=== Data for analysis ===
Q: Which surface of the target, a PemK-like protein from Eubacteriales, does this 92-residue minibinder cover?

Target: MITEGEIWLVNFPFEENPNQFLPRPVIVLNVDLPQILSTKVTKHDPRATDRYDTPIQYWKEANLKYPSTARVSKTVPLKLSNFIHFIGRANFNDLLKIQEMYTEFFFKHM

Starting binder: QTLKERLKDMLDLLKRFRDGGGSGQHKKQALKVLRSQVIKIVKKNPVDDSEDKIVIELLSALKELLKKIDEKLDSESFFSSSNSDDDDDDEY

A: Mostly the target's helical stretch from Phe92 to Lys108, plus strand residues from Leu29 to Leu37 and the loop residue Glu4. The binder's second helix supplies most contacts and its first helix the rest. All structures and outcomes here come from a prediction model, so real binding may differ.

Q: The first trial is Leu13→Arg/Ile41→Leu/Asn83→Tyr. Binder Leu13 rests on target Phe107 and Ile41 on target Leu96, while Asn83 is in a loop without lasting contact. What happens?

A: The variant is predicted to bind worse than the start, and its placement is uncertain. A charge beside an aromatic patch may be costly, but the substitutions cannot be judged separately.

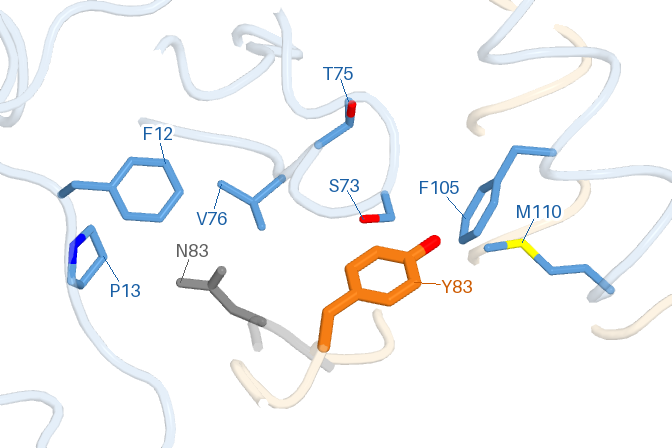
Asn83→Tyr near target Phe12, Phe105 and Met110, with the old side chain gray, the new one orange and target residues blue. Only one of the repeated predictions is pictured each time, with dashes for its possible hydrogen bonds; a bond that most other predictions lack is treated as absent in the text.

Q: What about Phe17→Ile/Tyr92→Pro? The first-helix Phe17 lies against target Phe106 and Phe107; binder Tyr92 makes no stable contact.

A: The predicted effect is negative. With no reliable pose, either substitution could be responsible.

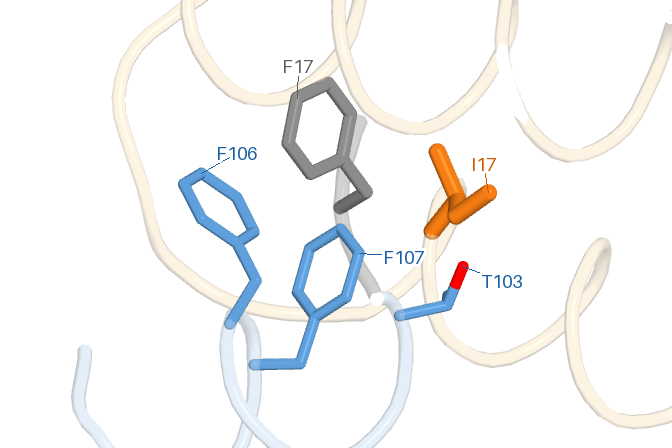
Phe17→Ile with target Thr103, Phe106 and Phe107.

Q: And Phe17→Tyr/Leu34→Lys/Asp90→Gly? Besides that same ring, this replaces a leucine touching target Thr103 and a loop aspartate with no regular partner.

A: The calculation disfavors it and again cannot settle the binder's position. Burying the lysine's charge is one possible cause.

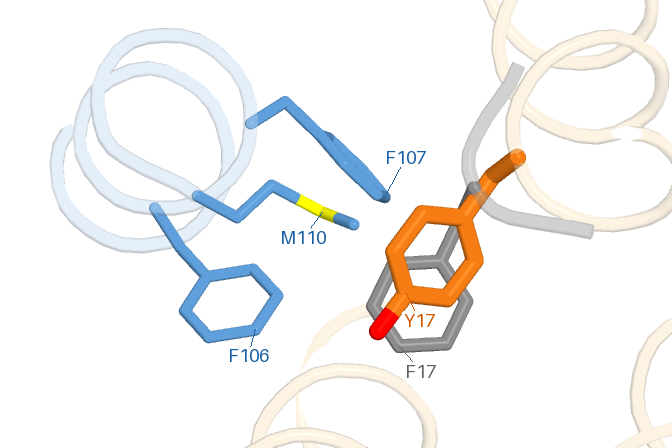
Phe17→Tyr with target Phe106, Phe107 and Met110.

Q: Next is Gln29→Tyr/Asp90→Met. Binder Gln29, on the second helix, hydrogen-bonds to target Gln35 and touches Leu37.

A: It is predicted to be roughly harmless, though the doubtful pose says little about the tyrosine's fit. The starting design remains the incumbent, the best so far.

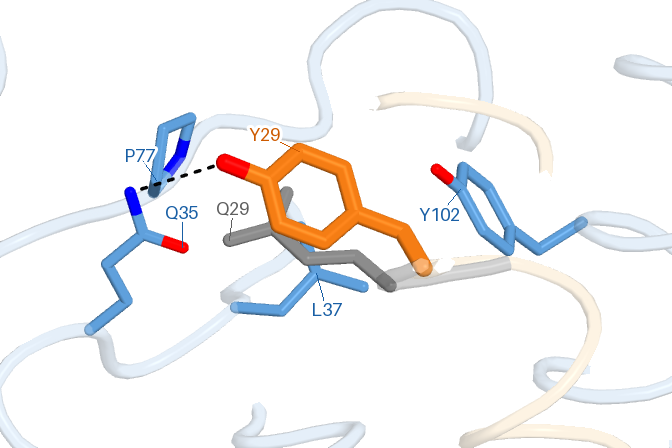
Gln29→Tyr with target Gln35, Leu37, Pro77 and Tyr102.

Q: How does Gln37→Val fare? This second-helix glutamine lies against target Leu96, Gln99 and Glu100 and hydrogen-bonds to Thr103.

=== Task statement ===
What you give back should be the full material above, retyped exactly, with every image removed.

=== Response area ===
Q: Which surface of the target, a PemK-like protein from Eubacteriales, does this 92-residue minibinder cover?

Target: MITEGEIWLVNFPFEENPNQFLPRPVIVLNVDLPQILSTKVTKHDPRATDRYDTPIQYWKEANLKYPSTARVSKTVPLKLSNFIHFIGRANFNDLLKIQEMYTEFFFKHM

Starting binder: QTLKERLKDMLDLLKRFRDGGGSGQHKKQALKVLRSQVIKIVKKNPVDDSEDKIVIELLSALKELLKKIDEKLDSESFFSSSNSDDDDDDEY

A: Mostly the target's helical stretch from Phe92 to Lys108, plus strand residues from Leu29 to Leu37 and the loop residue Glu4. The binder's second helix supplies most contacts and its first helix the rest. All structures and outcomes here come from a prediction model, so real binding may differ.

Q: The first trial is Leu13→Arg/Ile41→Leu/Asn83→Tyr. Binder Leu13 rests on target Phe107 and Ile41 on target Leu96, while Asn83 is in a loop without lasting contact. What happens?

A: The variant is predicted to bind worse than the start, and its placement is uncertain. A charge beside an aromatic patch may be costly, but the substitutions cannot be judged separately.

Asn83→Tyr near target Phe12, Phe105 and Met110, with the old side chain gray, the new one orange and target residues blue. Only one of the repeated predictions is pictured each time, with dashes for its possible hydrogen bonds; a bond that most other predictions lack is treated as absent in the text.

Q: What about Phe17→Ile/Tyr92→Pro? The first-helix Phe17 lies against target Phe106 and Phe107; binder Tyr92 makes no stable contact.

A: The predicted effect is negative. With no reliable pose, either substitution could be responsible.

Phe17→Ile with target Thr103, Phe106 and Phe107.

Q: And Phe17→Tyr/Leu34→Lys/Asp90→Gly? Besides that same ring, this replaces a leucine touching target Thr103 and a loop aspartate with no regular partner.

A: The calculation disfavors it and again cannot settle the binder's position. Burying the lysine's charge is one possible cause.

Phe17→Tyr with target Phe106, Phe107 and Met110.

Q: Next is Gln29→Tyr/Asp90→Met. Binder Gln29, on the second helix, hydrogen-bonds to target Gln35 and touches Leu37.

A: It is predicted to be roughly harmless, though the doubtful pose says little about the tyrosine's fit. The starting design remains the incumbent, the best so far.

Gln29→Tyr with target Gln35, Leu37, Pro77 and Tyr102.

Q: How does Gln37→Val fare? This second-helix glutamine lies against target Leu96, Gln99 and Glu100 and hydrogen-bonds to Thr103.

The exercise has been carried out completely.